The new spinoff, meanwhile, will reduce Merck’s human health manufacturing footprint by approximately 25 percent and the number of human health products it manufactures and markets by approximately 50 percent.
It will focus on sustainable growth in women’s health led by the growing and patent-protected NEXPLANON (etonogestrel implant) franchise and fueled by its leading contraceptive and fertility businesses. Its porfolio will also include RENFLEXIS (infliximab-abda) and BRENZYS (etanercept) in immunology and ONTRUZANT (trastuzumab-dttb) in oncology, and is well-positioned to be a partner in the commercialization of biosimilars worldwide. NewCo will have a large portfolio of highly profitable and trusted brands consisting of dermatology, pain, respiratory, select cardiovascular products including ZETIA (ezetimibe) and VYTORIN (ezetimibe/simvastatin), as well as the rest of Merck’s Diversified Brands, with strong cash flows that will support investments in future growth opportunities.

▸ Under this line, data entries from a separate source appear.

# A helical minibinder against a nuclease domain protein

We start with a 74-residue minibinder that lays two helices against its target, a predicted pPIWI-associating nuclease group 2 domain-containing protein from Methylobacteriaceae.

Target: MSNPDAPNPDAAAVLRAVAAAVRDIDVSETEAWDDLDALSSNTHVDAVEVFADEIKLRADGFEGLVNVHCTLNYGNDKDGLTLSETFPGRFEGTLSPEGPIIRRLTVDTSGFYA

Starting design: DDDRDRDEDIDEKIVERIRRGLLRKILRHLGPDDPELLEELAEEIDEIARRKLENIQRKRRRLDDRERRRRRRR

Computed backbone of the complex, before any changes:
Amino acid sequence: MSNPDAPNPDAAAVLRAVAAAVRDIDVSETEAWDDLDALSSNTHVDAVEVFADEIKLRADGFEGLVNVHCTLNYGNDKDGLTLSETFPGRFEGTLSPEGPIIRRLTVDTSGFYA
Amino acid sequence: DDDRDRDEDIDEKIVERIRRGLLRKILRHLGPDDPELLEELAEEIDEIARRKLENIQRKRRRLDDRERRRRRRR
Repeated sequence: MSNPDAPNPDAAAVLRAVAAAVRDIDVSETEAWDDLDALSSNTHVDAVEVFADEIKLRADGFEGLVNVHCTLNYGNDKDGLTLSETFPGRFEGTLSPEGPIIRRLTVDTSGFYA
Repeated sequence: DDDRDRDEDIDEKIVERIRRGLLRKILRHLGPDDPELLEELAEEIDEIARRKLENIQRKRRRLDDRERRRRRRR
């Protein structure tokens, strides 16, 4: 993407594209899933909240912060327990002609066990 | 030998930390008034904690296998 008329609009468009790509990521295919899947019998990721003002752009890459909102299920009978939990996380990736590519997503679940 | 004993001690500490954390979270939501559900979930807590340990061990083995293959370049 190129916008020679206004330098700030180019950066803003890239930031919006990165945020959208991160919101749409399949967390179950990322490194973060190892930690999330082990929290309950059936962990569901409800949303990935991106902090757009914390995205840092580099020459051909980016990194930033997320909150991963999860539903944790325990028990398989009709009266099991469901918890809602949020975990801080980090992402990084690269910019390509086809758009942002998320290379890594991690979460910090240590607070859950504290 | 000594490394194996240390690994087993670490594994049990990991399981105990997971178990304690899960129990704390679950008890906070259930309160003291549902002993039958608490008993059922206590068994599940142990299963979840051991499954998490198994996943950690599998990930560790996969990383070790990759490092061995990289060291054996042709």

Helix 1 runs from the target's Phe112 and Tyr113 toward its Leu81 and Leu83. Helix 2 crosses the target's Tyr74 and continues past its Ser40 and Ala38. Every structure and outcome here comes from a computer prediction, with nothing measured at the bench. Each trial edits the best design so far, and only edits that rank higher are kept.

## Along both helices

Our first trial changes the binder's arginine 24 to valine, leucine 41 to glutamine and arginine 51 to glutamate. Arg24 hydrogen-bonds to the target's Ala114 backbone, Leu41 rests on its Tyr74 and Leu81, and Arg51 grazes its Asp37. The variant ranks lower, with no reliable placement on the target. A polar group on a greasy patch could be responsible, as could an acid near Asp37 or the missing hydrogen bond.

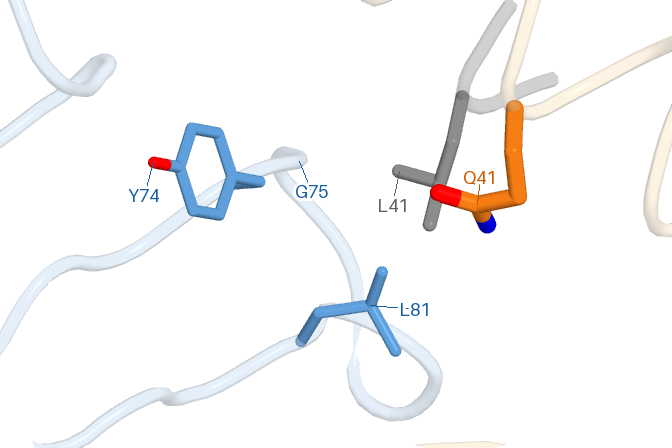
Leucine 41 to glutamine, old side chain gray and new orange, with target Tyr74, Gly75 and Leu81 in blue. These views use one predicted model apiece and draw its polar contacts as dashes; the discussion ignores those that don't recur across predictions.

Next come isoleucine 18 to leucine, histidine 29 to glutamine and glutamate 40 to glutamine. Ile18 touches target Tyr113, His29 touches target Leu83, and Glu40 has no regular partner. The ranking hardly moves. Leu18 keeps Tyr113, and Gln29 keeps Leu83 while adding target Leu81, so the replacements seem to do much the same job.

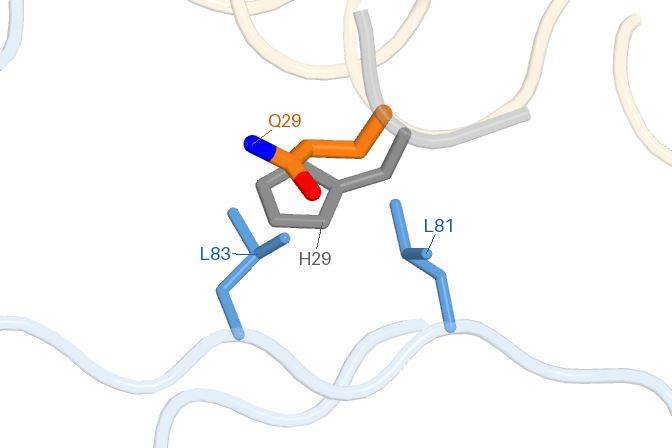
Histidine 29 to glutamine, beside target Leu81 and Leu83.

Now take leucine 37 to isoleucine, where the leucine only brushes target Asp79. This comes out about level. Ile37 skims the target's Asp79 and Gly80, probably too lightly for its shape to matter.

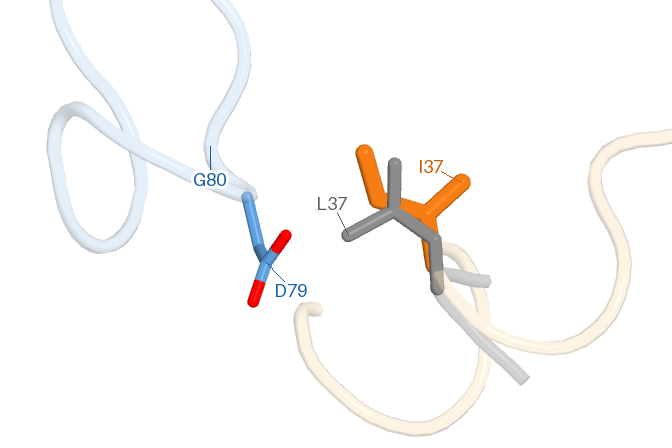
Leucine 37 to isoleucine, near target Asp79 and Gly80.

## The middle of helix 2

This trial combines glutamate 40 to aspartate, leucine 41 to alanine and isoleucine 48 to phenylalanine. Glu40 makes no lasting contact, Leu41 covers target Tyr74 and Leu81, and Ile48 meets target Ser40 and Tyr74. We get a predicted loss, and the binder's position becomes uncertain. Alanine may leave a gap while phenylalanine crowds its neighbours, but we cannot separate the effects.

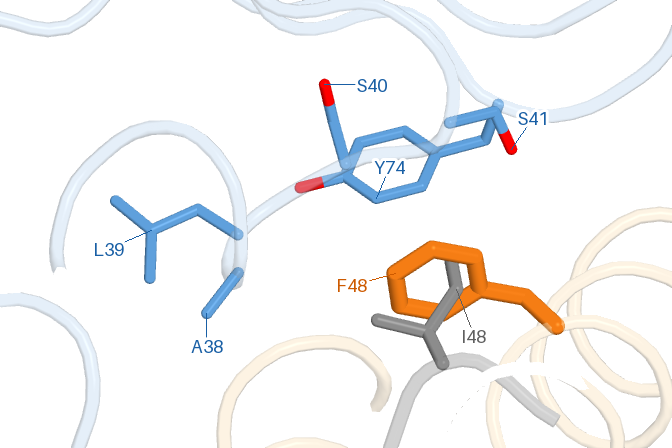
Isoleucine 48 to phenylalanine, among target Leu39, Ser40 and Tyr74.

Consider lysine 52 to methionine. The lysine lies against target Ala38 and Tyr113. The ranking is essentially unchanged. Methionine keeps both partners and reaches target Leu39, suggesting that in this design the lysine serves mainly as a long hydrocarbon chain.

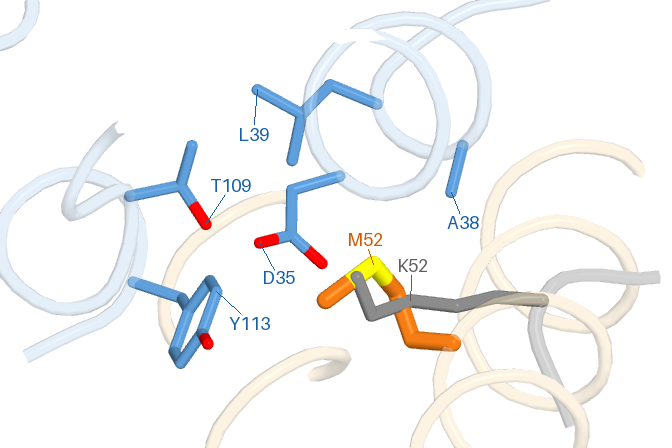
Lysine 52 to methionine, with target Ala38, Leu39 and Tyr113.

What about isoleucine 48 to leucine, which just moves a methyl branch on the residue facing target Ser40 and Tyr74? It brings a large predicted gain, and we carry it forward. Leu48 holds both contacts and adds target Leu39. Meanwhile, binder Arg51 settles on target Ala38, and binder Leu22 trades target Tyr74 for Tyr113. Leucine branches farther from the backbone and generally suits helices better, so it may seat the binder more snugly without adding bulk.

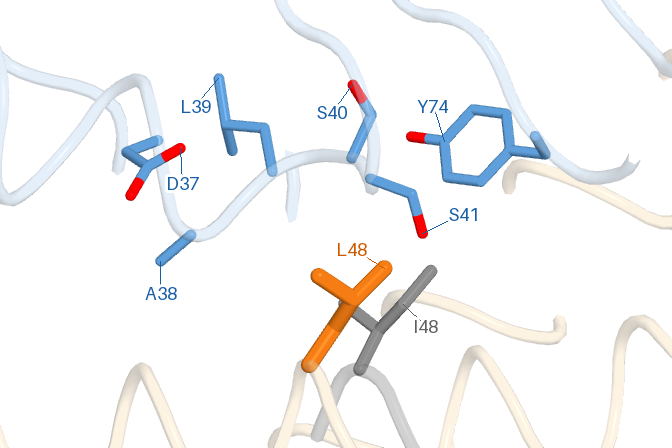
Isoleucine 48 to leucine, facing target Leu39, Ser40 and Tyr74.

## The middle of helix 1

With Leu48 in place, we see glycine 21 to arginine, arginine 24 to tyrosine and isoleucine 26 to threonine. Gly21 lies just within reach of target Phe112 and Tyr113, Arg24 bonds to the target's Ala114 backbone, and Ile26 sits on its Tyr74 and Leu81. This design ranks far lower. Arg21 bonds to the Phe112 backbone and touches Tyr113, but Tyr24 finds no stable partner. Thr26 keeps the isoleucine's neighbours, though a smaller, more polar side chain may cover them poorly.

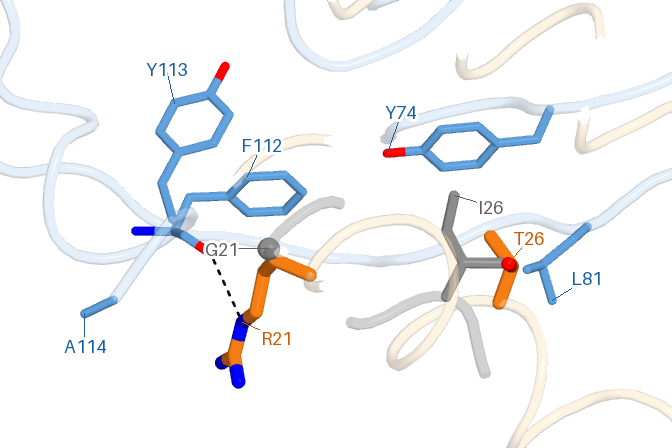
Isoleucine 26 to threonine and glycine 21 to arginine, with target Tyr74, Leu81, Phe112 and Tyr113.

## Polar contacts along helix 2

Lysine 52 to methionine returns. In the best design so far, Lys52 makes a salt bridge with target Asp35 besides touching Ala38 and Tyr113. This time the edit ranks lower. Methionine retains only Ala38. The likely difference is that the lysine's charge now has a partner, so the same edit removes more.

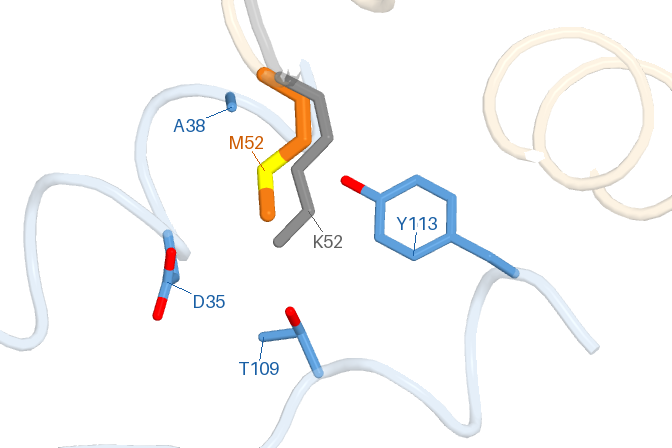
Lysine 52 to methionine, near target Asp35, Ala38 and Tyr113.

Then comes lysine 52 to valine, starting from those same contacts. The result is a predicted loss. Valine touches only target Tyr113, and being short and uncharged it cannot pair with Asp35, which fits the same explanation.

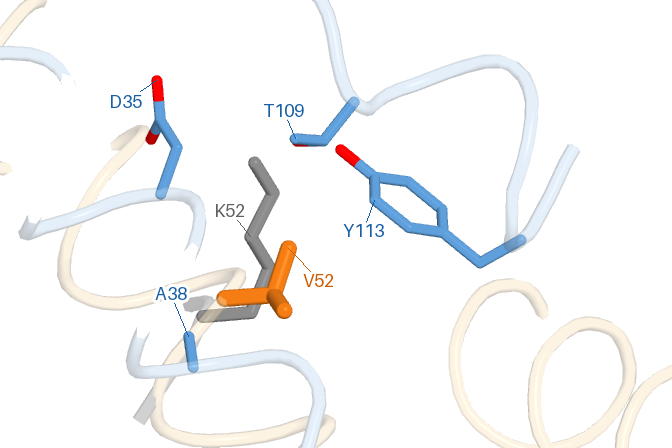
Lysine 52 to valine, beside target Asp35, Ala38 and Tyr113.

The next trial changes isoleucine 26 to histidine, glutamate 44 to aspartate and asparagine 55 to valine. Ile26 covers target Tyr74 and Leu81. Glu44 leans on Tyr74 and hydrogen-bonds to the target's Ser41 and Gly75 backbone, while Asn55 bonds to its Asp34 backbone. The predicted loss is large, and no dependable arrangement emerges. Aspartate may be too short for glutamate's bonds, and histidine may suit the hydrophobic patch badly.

The new company will have a global footprint with approximately 75 percent of sales generated from ex-U.S. markets, significant scale and geographic reach, world-class commercial capabilities, and approximately 10,000 to 11,000 employees. NewCo is expected to be headquartered in New Jersey.
Investment in NC
Merck has had a presence in the region since it first opened its manufacturing center in Durham back in 2004. Later, it added a plant in Wilson. Last year, it announced plan to expand its facilities here in the region, investing around $650 million and creating more than 400 jobs over the next five years in Durham and Wilson.
The project will be funded, in part, by a Job Development Investment Grant, which was approved by the state’s Economic Investment Committee yesterday. Over the 12 years, it’s expected to grow the state’s economy by $3.1 billion.
According to reports, the company has already invested a total of $1.6 billion invested in Durham.